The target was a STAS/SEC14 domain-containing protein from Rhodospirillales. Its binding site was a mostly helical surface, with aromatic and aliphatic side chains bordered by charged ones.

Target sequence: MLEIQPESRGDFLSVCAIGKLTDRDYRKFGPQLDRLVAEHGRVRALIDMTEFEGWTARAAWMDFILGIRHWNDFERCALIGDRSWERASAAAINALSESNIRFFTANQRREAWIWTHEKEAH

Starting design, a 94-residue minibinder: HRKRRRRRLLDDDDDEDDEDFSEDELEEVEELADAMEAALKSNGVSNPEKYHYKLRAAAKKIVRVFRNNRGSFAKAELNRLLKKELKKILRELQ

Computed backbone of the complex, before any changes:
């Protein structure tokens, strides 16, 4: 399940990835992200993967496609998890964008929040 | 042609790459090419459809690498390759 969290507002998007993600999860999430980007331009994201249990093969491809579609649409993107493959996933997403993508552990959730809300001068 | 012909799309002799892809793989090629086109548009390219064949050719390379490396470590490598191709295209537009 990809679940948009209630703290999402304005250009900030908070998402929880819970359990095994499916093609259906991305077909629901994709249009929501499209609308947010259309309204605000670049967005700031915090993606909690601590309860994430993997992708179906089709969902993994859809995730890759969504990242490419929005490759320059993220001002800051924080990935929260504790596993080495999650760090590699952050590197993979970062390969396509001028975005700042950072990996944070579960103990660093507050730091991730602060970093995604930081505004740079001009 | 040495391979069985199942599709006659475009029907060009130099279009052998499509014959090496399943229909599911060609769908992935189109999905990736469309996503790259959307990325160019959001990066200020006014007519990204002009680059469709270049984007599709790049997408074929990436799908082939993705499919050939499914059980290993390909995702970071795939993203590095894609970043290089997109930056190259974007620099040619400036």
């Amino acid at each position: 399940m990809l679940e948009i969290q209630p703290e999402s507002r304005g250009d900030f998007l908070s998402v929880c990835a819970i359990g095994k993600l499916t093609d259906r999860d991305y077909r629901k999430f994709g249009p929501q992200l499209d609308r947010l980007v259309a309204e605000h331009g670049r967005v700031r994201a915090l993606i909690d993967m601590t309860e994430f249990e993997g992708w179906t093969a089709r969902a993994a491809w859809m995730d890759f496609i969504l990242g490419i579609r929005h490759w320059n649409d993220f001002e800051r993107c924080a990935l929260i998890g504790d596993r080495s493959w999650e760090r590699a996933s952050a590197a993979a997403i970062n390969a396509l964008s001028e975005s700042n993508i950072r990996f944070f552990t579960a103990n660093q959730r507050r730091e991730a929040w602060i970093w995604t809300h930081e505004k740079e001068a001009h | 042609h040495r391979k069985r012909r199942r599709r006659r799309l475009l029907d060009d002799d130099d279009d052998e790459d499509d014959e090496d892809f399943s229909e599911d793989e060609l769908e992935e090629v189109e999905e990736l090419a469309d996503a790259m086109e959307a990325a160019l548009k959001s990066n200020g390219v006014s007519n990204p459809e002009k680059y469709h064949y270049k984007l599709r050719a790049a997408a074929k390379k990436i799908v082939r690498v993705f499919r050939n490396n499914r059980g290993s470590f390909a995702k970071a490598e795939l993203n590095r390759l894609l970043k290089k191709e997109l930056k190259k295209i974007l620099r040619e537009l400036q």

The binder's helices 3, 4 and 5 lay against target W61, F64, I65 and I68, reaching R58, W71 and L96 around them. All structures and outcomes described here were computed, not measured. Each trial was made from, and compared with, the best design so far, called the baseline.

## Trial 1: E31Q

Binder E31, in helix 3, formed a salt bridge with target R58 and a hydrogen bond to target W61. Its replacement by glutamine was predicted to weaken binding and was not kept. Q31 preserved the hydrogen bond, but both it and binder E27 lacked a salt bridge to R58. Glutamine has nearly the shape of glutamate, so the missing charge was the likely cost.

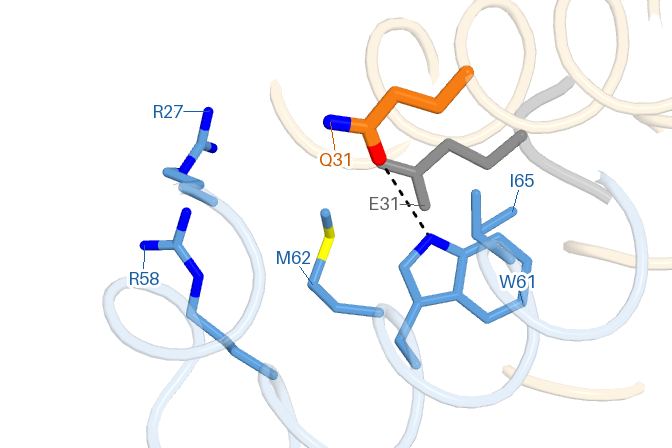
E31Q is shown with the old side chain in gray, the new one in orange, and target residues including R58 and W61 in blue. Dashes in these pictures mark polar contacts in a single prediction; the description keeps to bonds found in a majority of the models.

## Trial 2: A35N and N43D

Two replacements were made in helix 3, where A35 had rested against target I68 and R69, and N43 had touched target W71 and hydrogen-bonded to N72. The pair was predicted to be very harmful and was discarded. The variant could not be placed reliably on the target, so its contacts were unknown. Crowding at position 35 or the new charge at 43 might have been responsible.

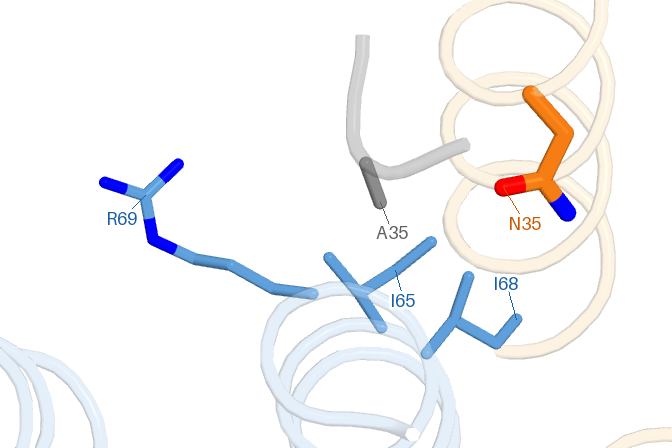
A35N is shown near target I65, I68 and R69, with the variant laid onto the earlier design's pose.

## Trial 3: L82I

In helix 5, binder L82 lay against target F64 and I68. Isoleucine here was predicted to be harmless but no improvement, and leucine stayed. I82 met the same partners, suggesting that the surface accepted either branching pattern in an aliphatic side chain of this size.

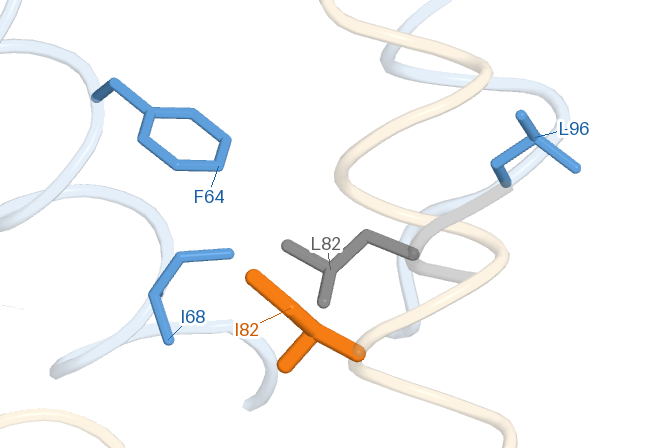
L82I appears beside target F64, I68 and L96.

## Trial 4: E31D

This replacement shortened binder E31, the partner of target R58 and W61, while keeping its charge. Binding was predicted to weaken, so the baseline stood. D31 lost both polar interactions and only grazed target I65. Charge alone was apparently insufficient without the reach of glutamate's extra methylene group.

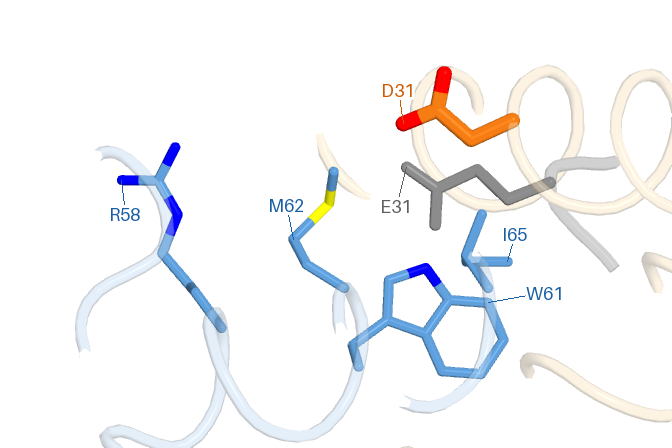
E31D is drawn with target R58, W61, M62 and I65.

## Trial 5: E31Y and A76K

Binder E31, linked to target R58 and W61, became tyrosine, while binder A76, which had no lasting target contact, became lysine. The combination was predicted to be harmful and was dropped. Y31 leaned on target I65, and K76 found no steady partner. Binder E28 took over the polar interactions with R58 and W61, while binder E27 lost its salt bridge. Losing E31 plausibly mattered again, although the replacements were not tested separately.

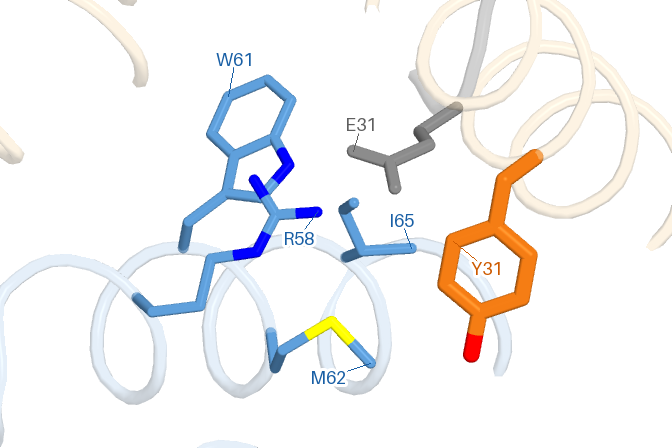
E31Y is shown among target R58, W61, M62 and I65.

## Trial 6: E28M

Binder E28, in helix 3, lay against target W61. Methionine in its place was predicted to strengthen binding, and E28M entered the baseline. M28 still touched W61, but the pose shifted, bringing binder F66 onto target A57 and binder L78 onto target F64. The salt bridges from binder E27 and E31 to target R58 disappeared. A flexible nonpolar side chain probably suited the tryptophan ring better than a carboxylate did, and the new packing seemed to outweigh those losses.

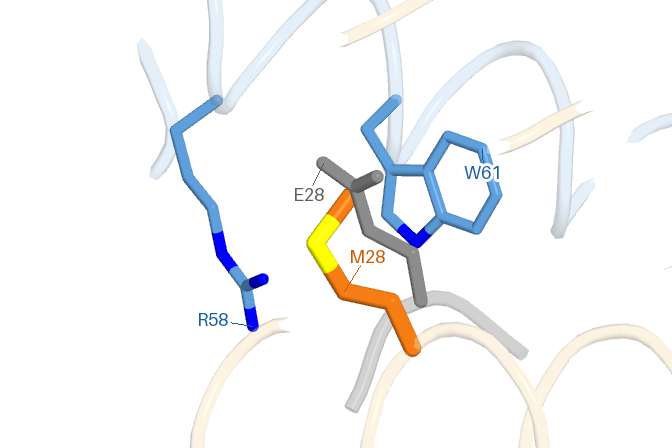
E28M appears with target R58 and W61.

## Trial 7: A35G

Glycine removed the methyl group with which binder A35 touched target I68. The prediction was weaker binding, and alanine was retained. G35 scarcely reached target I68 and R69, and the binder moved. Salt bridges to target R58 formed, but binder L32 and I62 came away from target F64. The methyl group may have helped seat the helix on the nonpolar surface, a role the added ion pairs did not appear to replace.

Assignment
Could you write out all the records exactly, without the pictures?

Solution for this exercise
The target was a STAS/SEC14 domain-containing protein from Rhodospirillales. Its binding site was a mostly helical surface, with aromatic and aliphatic side chains bordered by charged ones.

Target sequence: MLEIQPESRGDFLSVCAIGKLTDRDYRKFGPQLDRLVAEHGRVRALIDMTEFEGWTARAAWMDFILGIRHWNDFERCALIGDRSWERASAAAINALSESNIRFFTANQRREAWIWTHEKEAH

Starting design, a 94-residue minibinder: HRKRRRRRLLDDDDDEDDEDFSEDELEEVEELADAMEAALKSNGVSNPEKYHYKLRAAAKKIVRVFRNNRGSFAKAELNRLLKKELKKILRELQ

Computed backbone of the complex, before any changes:
């Protein structure tokens, strides 16, 4: 399940990835992200993967496609998890964008929040 | 042609790459090419459809690498390759 969290507002998007993600999860999430980007331009994201249990093969491809579609649409993107493959996933997403993508552990959730809300001068 | 012909799309002799892809793989090629086109548009390219064949050719390379490396470590490598191709295209537009 990809679940948009209630703290999402304005250009900030908070998402929880819970359990095994499916093609259906991305077909629901994709249009929501499209609308947010259309309204605000670049967005700031915090993606909690601590309860994430993997992708179906089709969902993994859809995730890759969504990242490419929005490759320059993220001002800051924080990935929260504790596993080495999650760090590699952050590197993979970062390969396509001028975005700042950072990996944070579960103990660093507050730091991730602060970093995604930081505004740079001009 | 040495391979069985199942599709006659475009029907060009130099279009052998499509014959090496399943229909599911060609769908992935189109999905990736469309996503790259959307990325160019959001990066200020006014007519990204002009680059469709270049984007599709790049997408074929990436799908082939993705499919050939499914059980290993390909995702970071795939993203590095894609970043290089997109930056190259974007620099040619400036």
């Amino acid at each position: 399940m990809l679940e948009i969290q209630p703290e999402s507002r304005g250009d900030f998007l908070s998402v929880c990835a819970i359990g095994k993600l499916t093609d259906r999860d991305y077909r629901k999430f994709g249009p929501q992200l499209d609308r947010l980007v259309a309204e605000h331009g670049r967005v700031r994201a915090l993606i909690d993967m601590t309860e994430f249990e993997g992708w179906t093969a089709r969902a993994a491809w859809m995730d890759f496609i969504l990242g490419i579609r929005h490759w320059n649409d993220f001002e800051r993107c924080a990935l929260i998890g504790d596993r080495s493959w999650e760090r590699a996933s952050a590197a993979a997403i970062n390969a396509l964008s001028e975005s700042n993508i950072r990996f944070f552990t579960a103990n660093q959730r507050r730091e991730a929040w602060i970093w995604t809300h930081e505004k740079e001068a001009h | 042609h040495r391979k069985r012909r199942r599709r006659r799309l475009l029907d060009d002799d130099d279009d052998e790459d499509d014959e090496d892809f399943s229909e599911d793989e060609l769908e992935e090629v189109e999905e990736l090419a469309d996503a790259m086109e959307a990325a160019l548009k959001s990066n200020g390219v006014s007519n990204p459809e002009k680059y469709h064949y270049k984007l599709r050719a790049a997408a074929k390379k990436i799908v082939r690498v993705f499919r050939n490396n499914r059980g290993s470590f390909a995702k970071a490598e795939l993203n590095r390759l894609l970043k290089k191709e997109l930056k190259k295209i974007l620099r040619e537009l400036q």

The binder's helices 3, 4 and 5 lay against target W61, F64, I65 and I68, reaching R58, W71 and L96 around them. All structures and outcomes described here were computed, not measured. Each trial was made from, and compared with, the best design so far, called the baseline.

## Trial 1: E31Q

Binder E31, in helix 3, formed a salt bridge with target R58 and a hydrogen bond to target W61. Its replacement by glutamine was predicted to weaken binding and was not kept. Q31 preserved the hydrogen bond, but both it and binder E27 lacked a salt bridge to R58. Glutamine has nearly the shape of glutamate, so the missing charge was the likely cost.

E31Q is shown with the old side chain in gray, the new one in orange, and target residues including R58 and W61 in blue. Dashes in these pictures mark polar contacts in a single prediction; the description keeps to bonds found in a majority of the models.

## Trial 2: A35N and N43D

Two replacements were made in helix 3, where A35 had rested against target I68 and R69, and N43 had touched target W71 and hydrogen-bonded to N72. The pair was predicted to be very harmful and was discarded. The variant could not be placed reliably on the target, so its contacts were unknown. Crowding at position 35 or the new charge at 43 might have been responsible.

A35N is shown near target I65, I68 and R69, with the variant laid onto the earlier design's pose.

## Trial 3: L82I

In helix 5, binder L82 lay against target F64 and I68. Isoleucine here was predicted to be harmless but no improvement, and leucine stayed. I82 met the same partners, suggesting that the surface accepted either branching pattern in an aliphatic side chain of this size.

L82I appears beside target F64, I68 and L96.

## Trial 4: E31D

This replacement shortened binder E31, the partner of target R58 and W61, while keeping its charge. Binding was predicted to weaken, so the baseline stood. D31 lost both polar interactions and only grazed target I65. Charge alone was apparently insufficient without the reach of glutamate's extra methylene group.

E31D is drawn with target R58, W61, M62 and I65.

## Trial 5: E31Y and A76K

Binder E31, linked to target R58 and W61, became tyrosine, while binder A76, which had no lasting target contact, became lysine. The combination was predicted to be harmful and was dropped. Y31 leaned on target I65, and K76 found no steady partner. Binder E28 took over the polar interactions with R58 and W61, while binder E27 lost its salt bridge. Losing E31 plausibly mattered again, although the replacements were not tested separately.

E31Y is shown among target R58, W61, M62 and I65.

## Trial 6: E28M

Binder E28, in helix 3, lay against target W61. Methionine in its place was predicted to strengthen binding, and E28M entered the baseline. M28 still touched W61, but the pose shifted, bringing binder F66 onto target A57 and binder L78 onto target F64. The salt bridges from binder E27 and E31 to target R58 disappeared. A flexible nonpolar side chain probably suited the tryptophan ring better than a carboxylate did, and the new packing seemed to outweigh those losses.

E28M appears with target R58 and W61.

## Trial 7: A35G

Glycine removed the methyl group with which binder A35 touched target I68. The prediction was weaker binding, and alanine was retained. G35 scarcely reached target I68 and R69, and the binder moved. Salt bridges to target R58 formed, but binder L32 and I62 came away from target F64. The methyl group may have helped seat the helix on the nonpolar surface, a role the added ion pairs did not appear to replace.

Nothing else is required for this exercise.